*** Opening SUPPLIED MATERIAL ***

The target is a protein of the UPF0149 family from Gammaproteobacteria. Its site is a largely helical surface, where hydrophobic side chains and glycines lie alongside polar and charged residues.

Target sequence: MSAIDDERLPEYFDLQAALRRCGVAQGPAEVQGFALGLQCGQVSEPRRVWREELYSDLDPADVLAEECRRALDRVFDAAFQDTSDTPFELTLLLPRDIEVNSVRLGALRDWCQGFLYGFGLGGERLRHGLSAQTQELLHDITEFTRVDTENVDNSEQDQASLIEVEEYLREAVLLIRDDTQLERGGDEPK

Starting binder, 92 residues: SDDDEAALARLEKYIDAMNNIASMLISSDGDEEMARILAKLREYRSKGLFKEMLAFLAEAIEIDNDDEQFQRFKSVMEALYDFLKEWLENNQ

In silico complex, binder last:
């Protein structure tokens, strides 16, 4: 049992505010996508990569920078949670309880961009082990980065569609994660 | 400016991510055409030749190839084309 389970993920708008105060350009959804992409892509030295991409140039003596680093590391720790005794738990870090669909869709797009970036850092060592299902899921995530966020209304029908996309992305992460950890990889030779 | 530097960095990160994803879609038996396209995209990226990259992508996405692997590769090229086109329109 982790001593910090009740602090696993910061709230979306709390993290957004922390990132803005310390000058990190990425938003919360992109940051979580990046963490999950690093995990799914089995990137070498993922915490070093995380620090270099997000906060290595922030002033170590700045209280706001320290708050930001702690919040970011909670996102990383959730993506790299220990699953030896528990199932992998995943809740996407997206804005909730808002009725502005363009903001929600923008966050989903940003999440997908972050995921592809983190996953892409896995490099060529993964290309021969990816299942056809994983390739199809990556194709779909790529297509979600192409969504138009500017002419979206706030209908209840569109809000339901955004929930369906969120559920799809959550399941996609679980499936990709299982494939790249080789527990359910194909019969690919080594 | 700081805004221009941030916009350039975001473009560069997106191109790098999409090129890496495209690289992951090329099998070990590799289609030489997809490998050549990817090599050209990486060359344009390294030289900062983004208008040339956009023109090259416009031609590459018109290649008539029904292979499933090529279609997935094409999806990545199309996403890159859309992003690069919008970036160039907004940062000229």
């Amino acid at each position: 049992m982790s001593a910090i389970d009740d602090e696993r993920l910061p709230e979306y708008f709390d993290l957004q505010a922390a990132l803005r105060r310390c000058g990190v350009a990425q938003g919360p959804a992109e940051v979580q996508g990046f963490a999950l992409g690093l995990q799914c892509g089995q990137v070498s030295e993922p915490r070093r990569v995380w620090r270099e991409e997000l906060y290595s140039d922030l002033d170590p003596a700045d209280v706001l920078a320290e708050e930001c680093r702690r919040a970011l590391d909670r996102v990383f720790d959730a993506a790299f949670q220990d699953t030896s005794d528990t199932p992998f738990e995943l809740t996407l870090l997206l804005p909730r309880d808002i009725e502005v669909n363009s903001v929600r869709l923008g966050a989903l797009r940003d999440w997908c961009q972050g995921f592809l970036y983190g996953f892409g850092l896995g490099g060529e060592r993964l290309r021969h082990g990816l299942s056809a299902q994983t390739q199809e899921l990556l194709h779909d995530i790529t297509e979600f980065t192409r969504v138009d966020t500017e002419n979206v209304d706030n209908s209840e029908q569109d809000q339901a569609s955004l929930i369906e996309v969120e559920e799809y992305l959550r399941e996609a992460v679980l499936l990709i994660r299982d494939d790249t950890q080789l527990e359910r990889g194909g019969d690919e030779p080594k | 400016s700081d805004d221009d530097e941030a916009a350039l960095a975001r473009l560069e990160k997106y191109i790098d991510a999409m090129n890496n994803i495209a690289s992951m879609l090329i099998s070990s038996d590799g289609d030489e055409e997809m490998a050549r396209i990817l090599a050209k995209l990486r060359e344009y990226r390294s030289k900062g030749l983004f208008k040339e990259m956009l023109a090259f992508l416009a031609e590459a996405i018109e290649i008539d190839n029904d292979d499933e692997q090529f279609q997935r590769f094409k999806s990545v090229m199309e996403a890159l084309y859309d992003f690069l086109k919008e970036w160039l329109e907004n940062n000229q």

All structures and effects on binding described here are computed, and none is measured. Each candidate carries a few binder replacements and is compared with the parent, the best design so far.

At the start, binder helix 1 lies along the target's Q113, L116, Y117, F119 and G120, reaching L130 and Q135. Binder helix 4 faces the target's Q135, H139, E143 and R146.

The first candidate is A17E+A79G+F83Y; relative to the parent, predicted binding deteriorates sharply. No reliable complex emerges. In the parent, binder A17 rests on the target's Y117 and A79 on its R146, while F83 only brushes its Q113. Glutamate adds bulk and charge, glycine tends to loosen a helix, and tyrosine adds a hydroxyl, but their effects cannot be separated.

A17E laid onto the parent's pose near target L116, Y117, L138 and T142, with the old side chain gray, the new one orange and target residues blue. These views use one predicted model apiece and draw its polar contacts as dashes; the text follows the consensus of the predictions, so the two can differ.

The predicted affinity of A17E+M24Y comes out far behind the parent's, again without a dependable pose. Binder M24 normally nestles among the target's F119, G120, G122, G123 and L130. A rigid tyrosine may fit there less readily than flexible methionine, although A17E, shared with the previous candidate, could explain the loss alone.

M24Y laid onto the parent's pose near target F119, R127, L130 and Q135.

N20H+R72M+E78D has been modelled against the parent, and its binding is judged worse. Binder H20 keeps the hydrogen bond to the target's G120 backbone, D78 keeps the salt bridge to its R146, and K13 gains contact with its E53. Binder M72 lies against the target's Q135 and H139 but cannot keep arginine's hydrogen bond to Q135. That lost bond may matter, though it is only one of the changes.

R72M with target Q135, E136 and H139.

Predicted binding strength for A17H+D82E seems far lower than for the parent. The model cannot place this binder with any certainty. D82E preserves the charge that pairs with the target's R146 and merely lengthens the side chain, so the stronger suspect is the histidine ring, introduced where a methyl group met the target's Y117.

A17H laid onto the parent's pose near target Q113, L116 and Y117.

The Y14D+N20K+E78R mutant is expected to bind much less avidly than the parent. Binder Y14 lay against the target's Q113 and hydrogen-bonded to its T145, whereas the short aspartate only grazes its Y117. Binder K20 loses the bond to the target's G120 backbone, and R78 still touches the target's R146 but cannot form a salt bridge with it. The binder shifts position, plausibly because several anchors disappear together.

*** Closing SUPPLIED MATERIAL ***

#### WORK TO BE COMPLETED
Would you output, from the records above, exactly the run of lines that starts at the line containing "At the start, binder" and ends at the line containing "The first candidate", and only that run?

#### EXERCISE RESULT
At the start, binder helix 1 lies along the target's Q113, L116, Y117, F119 and G120, reaching L130 and Q135. Binder helix 4 faces the target's Q135, H139, E143 and R146.

The first candidate is A17E+A79G+F83Y; relative to the parent, predicted binding deteriorates sharply. No reliable complex emerges. In the parent, binder A17 rests on the target's Y117 and A79 on its R146, while F83 only brushes its Q113. Glutamate adds bulk and charge, glycine tends to loosen a helix, and tyrosine adds a hydroxyl, but their effects cannot be separated.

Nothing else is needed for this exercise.